In Victorian society, the depiction of a male nude by a female artist was highly contentious. However, this work did not generate any protest over decency because the nude is a child who was assumed to be less conscious of nudity and its connotations and had ‘no sense of shame before artists’.
The painting was the ‘Picture of the Year’ at the exhibition and made history as it was the first by a female artist to be purchased for the nation through the Chantrey Bequest – now Tate Britain.During the 19th century there were a significant number of women who became successful artists, a rarity before that time. Lea Merritt was influenced by the Pre-Raphaelite painters and created a wide range of artwork, including murals, portraiture, and etchings.
Despite being a champion for women artists, Merton Russell-Cotes commissioned Henry Justice Ford to produce a copy of the work. Henry Justice Ford was born in London, the son of Katherine Mary Justice and William Augustus Ford. After education at Repton School and Clare College, Cambridge, Ford studied at the Slade School of Fine Art, and later the Bushey School of Art under Hubert von Herkomer.
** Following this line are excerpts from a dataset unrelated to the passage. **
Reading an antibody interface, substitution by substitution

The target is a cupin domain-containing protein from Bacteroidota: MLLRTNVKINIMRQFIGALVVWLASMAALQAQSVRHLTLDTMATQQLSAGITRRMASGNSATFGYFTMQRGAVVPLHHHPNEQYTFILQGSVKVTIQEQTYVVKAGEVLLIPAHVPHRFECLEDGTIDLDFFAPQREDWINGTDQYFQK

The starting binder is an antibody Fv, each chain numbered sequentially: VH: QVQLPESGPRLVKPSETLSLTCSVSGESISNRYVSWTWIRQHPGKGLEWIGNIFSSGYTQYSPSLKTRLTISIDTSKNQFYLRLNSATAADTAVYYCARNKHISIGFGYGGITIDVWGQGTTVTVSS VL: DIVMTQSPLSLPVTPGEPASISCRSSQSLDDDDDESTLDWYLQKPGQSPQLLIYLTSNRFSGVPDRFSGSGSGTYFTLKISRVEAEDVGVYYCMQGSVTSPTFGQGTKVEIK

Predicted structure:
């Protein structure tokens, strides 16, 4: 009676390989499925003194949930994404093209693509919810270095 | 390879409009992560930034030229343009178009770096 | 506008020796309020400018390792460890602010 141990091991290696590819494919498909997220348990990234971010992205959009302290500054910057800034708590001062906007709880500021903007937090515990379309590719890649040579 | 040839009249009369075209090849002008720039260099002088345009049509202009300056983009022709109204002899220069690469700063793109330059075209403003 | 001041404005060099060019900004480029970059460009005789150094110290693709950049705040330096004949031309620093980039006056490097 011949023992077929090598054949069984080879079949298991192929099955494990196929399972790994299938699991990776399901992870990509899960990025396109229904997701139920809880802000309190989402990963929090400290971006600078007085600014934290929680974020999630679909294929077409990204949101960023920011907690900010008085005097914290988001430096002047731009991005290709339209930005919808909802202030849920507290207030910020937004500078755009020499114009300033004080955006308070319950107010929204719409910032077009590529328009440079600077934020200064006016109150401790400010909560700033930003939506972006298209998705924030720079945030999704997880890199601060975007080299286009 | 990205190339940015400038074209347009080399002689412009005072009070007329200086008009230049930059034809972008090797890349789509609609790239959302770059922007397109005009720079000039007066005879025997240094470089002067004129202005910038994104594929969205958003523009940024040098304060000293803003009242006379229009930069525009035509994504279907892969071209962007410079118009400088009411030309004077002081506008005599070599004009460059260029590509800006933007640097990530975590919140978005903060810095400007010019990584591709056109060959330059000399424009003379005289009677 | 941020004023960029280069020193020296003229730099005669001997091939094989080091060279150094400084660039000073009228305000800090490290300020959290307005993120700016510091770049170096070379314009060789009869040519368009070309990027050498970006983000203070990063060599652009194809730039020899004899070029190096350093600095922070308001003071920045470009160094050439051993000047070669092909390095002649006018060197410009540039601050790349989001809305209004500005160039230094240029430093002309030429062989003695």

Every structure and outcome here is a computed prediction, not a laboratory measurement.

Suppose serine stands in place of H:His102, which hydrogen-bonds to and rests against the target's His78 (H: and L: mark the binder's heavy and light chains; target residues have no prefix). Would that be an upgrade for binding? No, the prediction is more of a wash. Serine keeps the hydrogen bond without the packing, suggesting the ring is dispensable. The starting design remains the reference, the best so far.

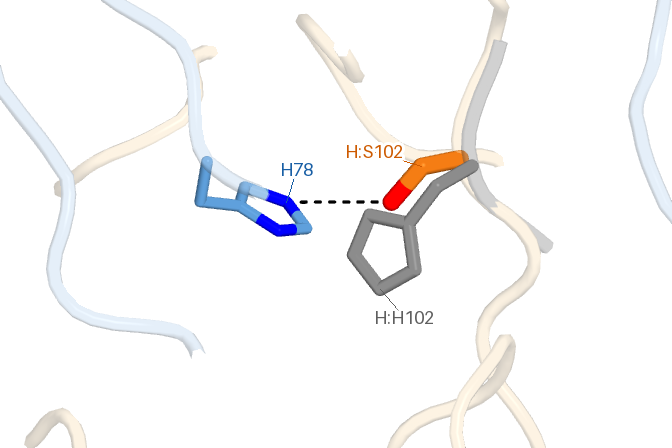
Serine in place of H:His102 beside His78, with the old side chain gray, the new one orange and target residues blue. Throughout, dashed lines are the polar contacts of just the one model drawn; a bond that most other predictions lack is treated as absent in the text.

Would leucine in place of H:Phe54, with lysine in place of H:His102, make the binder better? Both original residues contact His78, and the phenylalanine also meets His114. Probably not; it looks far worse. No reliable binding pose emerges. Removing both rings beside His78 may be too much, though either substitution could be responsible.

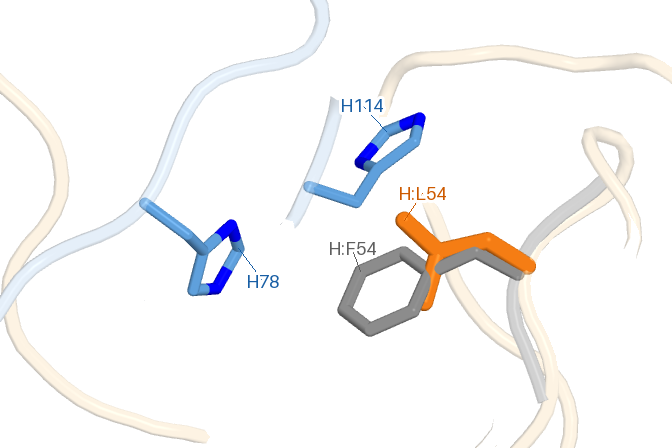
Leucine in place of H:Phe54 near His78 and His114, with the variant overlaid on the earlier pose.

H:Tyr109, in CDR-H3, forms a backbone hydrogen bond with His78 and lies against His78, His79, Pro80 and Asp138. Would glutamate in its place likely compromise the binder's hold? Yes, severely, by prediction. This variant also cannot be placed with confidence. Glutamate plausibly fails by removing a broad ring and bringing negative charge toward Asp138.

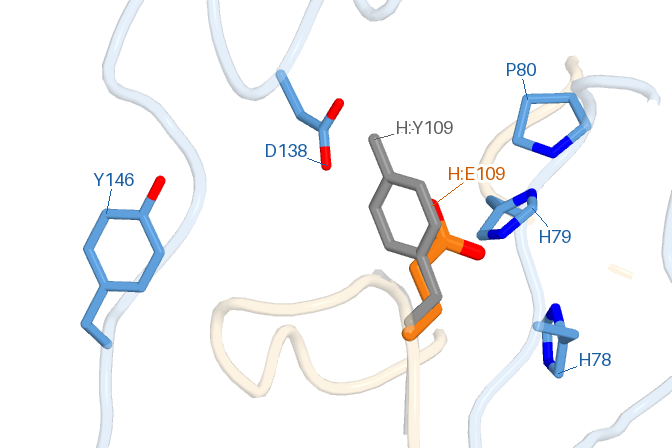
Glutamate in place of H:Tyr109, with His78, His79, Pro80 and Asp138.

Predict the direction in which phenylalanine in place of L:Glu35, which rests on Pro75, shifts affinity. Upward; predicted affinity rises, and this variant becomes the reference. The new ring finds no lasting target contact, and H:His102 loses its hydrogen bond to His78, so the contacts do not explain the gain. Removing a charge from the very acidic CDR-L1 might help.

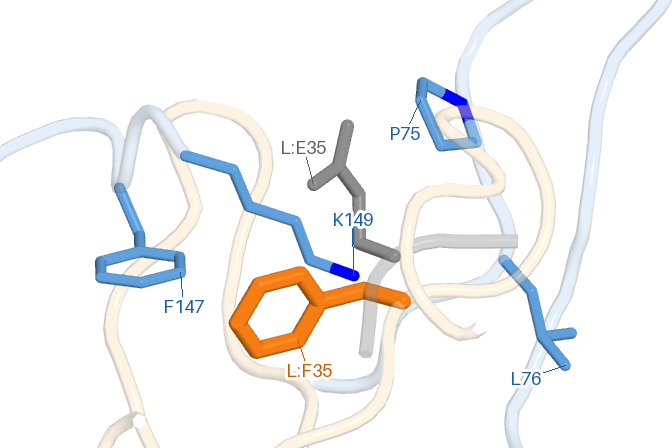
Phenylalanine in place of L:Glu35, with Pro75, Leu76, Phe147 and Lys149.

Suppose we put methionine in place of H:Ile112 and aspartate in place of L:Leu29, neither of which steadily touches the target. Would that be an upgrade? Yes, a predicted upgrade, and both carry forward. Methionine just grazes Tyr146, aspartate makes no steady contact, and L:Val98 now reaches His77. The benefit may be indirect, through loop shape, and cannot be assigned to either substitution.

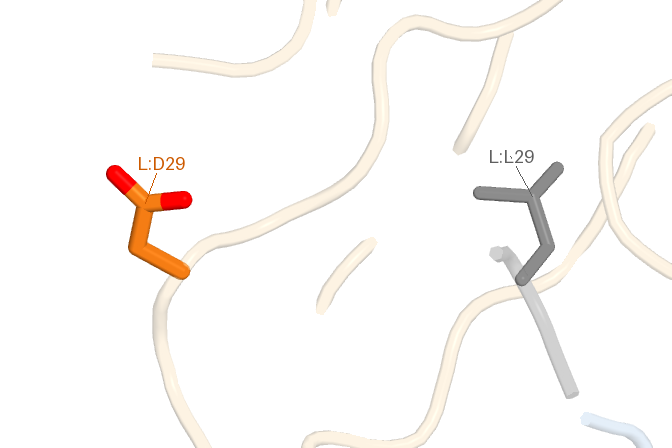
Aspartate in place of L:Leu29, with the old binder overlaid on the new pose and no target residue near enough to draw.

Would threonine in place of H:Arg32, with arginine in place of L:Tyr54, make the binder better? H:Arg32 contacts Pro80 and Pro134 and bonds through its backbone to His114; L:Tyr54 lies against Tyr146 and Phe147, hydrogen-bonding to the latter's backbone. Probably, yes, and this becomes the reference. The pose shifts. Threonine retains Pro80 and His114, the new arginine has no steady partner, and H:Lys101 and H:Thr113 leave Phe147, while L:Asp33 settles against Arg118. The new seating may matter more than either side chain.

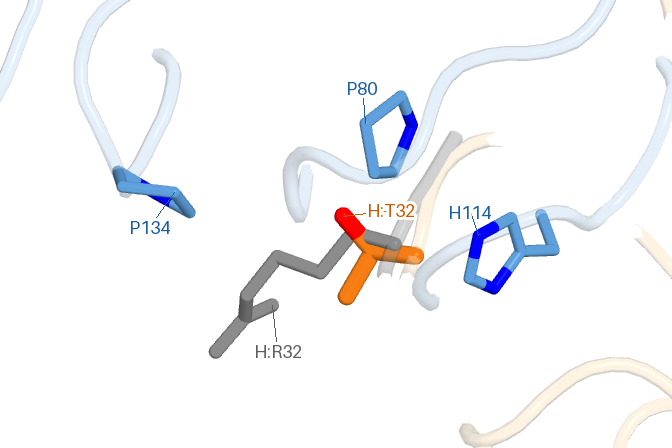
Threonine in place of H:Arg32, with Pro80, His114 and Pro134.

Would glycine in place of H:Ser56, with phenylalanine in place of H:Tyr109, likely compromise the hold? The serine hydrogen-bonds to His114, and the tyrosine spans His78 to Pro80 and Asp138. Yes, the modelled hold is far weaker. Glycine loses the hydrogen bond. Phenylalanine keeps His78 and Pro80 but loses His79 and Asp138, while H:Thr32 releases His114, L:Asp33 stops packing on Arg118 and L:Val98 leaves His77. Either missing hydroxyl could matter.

In 1892, Ford began exhibiting paintings of historical subjects and landscapes at the Royal Academy of Art exhibitions. However, what made him income and fame was his work as a book illustrator, including numerous beautiful illustrations for Andrew Lang’s Fairy Books, which captured the imagination of a generation of British children and were sold worldwide in the 1880s and 1890s. Further illustrative work included The Arabian Nights Entertainments (1898), Kenilworth (1900) and A School History of England by C. R. L. Fletcher and Rudyard Kipling (1911).
In 1921 Ford married Emily Amelia Hoff. They lived in Kensington and adopted a daughter June Mary Magdelene Ford. He died in 1941 at the age of 81.